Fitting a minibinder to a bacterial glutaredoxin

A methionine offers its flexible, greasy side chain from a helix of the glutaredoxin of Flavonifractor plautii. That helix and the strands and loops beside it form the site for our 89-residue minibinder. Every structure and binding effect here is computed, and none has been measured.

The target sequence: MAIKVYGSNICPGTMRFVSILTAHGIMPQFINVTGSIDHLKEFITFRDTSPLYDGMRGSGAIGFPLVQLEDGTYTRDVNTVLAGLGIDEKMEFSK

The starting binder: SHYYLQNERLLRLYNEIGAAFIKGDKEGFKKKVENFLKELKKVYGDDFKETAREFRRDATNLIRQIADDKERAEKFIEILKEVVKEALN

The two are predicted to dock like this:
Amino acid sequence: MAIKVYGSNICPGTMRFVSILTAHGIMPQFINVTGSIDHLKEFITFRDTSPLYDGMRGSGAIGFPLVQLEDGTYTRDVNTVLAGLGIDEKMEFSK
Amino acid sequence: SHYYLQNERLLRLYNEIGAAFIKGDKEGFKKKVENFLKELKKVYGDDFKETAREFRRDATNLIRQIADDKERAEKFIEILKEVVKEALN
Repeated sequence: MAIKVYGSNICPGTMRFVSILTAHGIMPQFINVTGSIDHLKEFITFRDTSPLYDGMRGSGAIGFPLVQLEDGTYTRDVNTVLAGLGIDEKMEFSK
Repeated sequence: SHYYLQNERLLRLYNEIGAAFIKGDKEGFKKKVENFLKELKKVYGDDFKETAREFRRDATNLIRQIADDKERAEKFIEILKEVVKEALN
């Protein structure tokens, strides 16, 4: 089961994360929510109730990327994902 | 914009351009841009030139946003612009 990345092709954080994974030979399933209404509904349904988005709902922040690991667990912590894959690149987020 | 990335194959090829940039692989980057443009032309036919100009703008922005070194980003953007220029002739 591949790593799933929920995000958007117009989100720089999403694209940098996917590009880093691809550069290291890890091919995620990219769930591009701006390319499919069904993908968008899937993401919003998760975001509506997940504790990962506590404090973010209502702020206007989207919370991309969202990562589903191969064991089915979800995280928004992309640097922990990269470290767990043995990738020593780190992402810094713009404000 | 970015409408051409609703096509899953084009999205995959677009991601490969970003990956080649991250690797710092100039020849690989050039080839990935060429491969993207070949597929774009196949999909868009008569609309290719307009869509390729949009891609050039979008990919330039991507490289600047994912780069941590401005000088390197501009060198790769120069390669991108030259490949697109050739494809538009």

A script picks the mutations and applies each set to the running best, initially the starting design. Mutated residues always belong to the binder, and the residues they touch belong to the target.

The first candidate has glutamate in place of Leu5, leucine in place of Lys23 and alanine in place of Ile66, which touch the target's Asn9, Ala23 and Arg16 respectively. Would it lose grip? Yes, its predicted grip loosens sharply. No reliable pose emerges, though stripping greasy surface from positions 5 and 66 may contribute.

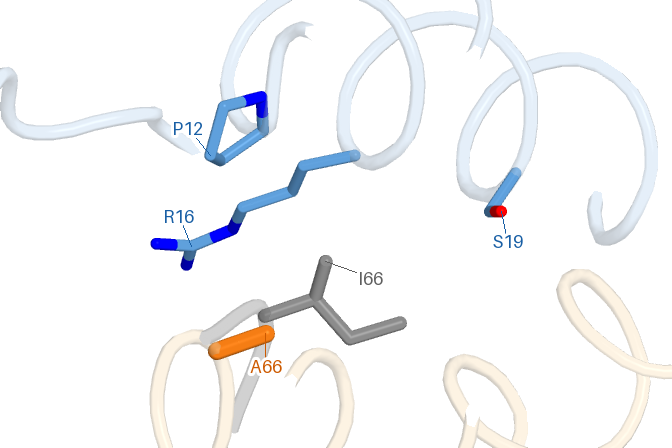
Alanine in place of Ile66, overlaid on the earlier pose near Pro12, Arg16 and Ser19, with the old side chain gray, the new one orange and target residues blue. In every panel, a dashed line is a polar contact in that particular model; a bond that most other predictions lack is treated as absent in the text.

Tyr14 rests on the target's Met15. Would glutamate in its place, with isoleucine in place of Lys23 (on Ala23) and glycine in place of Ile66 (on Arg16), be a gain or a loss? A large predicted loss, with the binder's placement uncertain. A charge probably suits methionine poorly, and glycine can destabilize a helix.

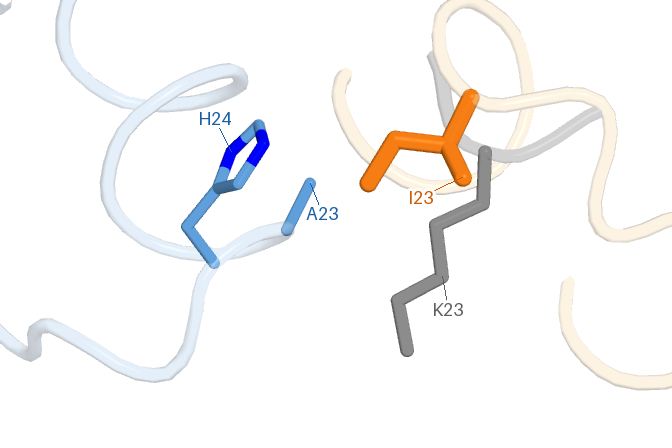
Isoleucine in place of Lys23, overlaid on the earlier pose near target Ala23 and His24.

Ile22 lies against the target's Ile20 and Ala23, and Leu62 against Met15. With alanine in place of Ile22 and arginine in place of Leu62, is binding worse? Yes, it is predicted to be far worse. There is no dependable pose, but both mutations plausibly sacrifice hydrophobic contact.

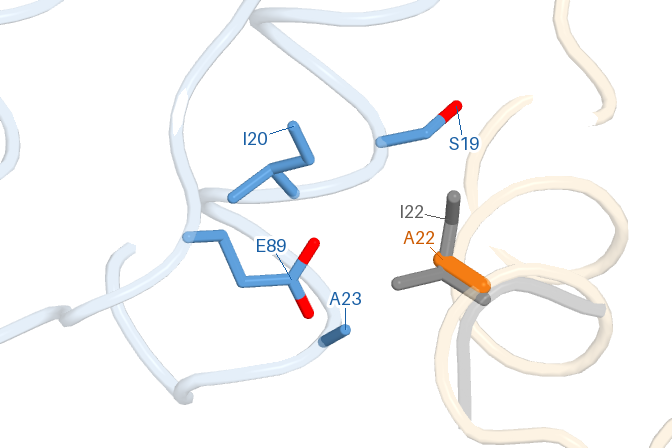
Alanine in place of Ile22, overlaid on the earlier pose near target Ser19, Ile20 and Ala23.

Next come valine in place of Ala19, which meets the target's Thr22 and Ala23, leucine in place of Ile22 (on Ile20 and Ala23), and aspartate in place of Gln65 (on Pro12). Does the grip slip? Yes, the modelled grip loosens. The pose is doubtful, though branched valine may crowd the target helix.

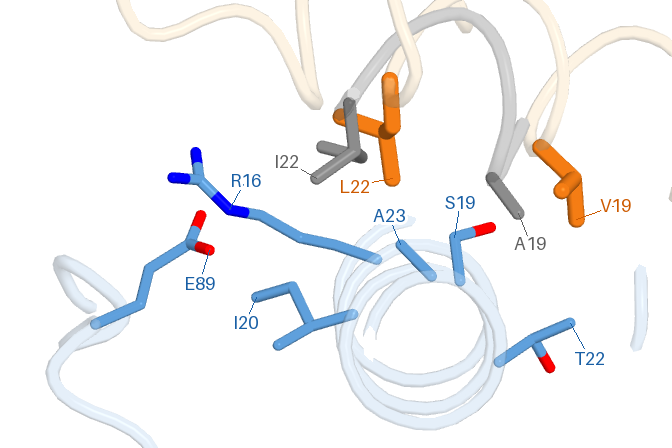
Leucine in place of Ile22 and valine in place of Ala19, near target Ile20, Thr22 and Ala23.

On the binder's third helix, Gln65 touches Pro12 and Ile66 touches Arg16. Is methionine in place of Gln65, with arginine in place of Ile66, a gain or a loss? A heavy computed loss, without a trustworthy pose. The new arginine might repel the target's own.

§ **Work instructions**
Starting at the line containing "Alanine in place of Ile66, overlaid" and stopping at the line containing "Leucine in place of Ile22 and", output every line above exactly, both ends included, with pictures omitted.

§ **Answer space**
Alanine in place of Ile66, overlaid on the earlier pose near Pro12, Arg16 and Ser19, with the old side chain gray, the new one orange and target residues blue. In every panel, a dashed line is a polar contact in that particular model; a bond that most other predictions lack is treated as absent in the text.

Tyr14 rests on the target's Met15. Would glutamate in its place, with isoleucine in place of Lys23 (on Ala23) and glycine in place of Ile66 (on Arg16), be a gain or a loss? A large predicted loss, with the binder's placement uncertain. A charge probably suits methionine poorly, and glycine can destabilize a helix.

Isoleucine in place of Lys23, overlaid on the earlier pose near target Ala23 and His24.

Ile22 lies against the target's Ile20 and Ala23, and Leu62 against Met15. With alanine in place of Ile22 and arginine in place of Leu62, is binding worse? Yes, it is predicted to be far worse. There is no dependable pose, but both mutations plausibly sacrifice hydrophobic contact.

Alanine in place of Ile22, overlaid on the earlier pose near target Ser19, Ile20 and Ala23.

Next come valine in place of Ala19, which meets the target's Thr22 and Ala23, leucine in place of Ile22 (on Ile20 and Ala23), and aspartate in place of Gln65 (on Pro12). Does the grip slip? Yes, the modelled grip loosens. The pose is doubtful, though branched valine may crowd the target helix.

Leucine in place of Ile22 and valine in place of Ala19, near target Ile20, Thr22 and Ala23.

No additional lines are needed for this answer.